- [Exercise instructions] Copy the lines below that contain "touches".

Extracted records
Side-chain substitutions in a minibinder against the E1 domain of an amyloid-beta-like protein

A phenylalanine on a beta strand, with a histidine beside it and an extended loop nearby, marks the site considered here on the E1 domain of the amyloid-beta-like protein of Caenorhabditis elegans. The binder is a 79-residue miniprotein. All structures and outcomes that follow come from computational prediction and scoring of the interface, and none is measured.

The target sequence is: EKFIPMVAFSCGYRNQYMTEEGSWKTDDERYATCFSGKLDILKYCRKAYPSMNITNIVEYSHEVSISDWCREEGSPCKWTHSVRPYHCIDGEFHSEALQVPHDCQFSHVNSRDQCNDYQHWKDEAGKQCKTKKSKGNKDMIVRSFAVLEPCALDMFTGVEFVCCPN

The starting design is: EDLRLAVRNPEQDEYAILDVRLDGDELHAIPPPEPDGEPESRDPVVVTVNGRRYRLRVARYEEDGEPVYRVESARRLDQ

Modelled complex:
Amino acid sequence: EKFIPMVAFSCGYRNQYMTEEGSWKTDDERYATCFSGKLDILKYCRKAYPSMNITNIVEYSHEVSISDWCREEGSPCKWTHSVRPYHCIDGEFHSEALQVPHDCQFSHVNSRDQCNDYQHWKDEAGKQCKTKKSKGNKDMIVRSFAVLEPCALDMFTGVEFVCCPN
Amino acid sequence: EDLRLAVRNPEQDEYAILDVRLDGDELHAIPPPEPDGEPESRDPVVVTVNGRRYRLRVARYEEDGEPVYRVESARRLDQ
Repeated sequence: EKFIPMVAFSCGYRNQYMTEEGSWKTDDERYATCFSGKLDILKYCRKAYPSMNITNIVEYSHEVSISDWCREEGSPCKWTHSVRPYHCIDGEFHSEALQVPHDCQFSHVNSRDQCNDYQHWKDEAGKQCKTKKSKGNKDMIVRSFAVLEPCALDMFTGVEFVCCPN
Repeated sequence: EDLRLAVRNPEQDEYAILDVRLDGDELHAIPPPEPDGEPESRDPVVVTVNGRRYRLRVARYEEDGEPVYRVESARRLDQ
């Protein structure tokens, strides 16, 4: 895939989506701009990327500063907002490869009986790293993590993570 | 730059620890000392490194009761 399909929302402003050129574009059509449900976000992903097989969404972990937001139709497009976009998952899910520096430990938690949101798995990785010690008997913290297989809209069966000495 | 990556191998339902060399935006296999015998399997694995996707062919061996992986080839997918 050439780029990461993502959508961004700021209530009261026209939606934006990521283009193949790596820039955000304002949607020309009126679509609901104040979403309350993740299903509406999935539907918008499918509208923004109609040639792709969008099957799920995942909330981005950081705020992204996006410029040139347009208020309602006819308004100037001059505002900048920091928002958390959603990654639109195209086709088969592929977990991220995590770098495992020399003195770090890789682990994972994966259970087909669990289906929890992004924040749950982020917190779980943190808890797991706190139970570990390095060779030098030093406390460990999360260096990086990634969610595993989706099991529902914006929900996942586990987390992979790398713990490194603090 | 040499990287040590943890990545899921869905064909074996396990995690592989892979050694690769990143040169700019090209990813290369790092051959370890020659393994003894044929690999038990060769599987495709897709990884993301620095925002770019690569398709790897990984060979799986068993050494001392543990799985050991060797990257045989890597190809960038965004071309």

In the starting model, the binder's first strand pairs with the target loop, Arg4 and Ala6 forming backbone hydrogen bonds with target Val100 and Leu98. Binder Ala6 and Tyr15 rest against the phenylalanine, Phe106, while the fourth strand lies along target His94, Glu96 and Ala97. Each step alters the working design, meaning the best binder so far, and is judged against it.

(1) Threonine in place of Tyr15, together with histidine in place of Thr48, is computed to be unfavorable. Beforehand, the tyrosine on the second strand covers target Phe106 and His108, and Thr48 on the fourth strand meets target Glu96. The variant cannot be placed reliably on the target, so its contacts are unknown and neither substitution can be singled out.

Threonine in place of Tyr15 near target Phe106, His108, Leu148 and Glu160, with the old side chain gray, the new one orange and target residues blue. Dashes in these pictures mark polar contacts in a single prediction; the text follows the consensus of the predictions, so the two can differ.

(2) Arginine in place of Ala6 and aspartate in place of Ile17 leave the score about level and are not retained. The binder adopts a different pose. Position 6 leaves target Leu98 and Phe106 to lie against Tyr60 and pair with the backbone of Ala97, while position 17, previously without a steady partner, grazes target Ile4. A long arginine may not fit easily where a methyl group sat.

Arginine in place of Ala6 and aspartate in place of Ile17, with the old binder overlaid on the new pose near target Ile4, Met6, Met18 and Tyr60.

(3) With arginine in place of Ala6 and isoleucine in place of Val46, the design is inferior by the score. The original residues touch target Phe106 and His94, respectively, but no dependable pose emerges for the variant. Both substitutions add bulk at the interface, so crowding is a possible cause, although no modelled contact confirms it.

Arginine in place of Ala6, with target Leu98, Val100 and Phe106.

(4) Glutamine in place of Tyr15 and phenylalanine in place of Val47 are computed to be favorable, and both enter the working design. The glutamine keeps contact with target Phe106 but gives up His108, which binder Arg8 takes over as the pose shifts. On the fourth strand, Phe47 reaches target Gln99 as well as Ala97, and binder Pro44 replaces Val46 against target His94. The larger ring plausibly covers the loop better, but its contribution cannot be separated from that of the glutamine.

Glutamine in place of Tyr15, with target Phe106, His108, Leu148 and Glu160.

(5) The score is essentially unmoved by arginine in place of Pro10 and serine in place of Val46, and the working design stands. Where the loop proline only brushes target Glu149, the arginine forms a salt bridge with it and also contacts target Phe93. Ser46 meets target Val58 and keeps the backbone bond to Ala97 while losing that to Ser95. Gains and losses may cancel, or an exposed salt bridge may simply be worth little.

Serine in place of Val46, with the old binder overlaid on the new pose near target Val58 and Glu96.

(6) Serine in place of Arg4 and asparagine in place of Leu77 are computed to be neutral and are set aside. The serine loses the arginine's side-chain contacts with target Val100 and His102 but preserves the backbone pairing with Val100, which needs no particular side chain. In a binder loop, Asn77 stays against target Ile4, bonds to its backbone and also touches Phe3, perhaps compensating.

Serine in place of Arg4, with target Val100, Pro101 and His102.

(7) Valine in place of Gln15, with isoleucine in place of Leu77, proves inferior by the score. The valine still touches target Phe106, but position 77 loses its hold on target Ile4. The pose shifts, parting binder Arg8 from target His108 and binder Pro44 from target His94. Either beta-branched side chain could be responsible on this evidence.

- [Solution to this task]
(6) Serine in place of Arg4 and asparagine in place of Leu77 are computed to be neutral and are set aside. The serine loses the arginine's side-chain contacts with target Val100 and His102 but preserves the backbone pairing with Val100, which needs no particular side chain. In a binder loop, Asn77 stays against target Ile4, bonds to its backbone and also touches Phe3, perhaps compensating.
(7) Valine in place of Gln15, with isoleucine in place of Leu77, proves inferior by the score. The valine still touches target Phe106, but position 77 loses its hold on target Ile4. The pose shifts, parting binder Arg8 from target His108 and binder Pro44 from target His94. Either beta-branched side chain could be responsible on this evidence.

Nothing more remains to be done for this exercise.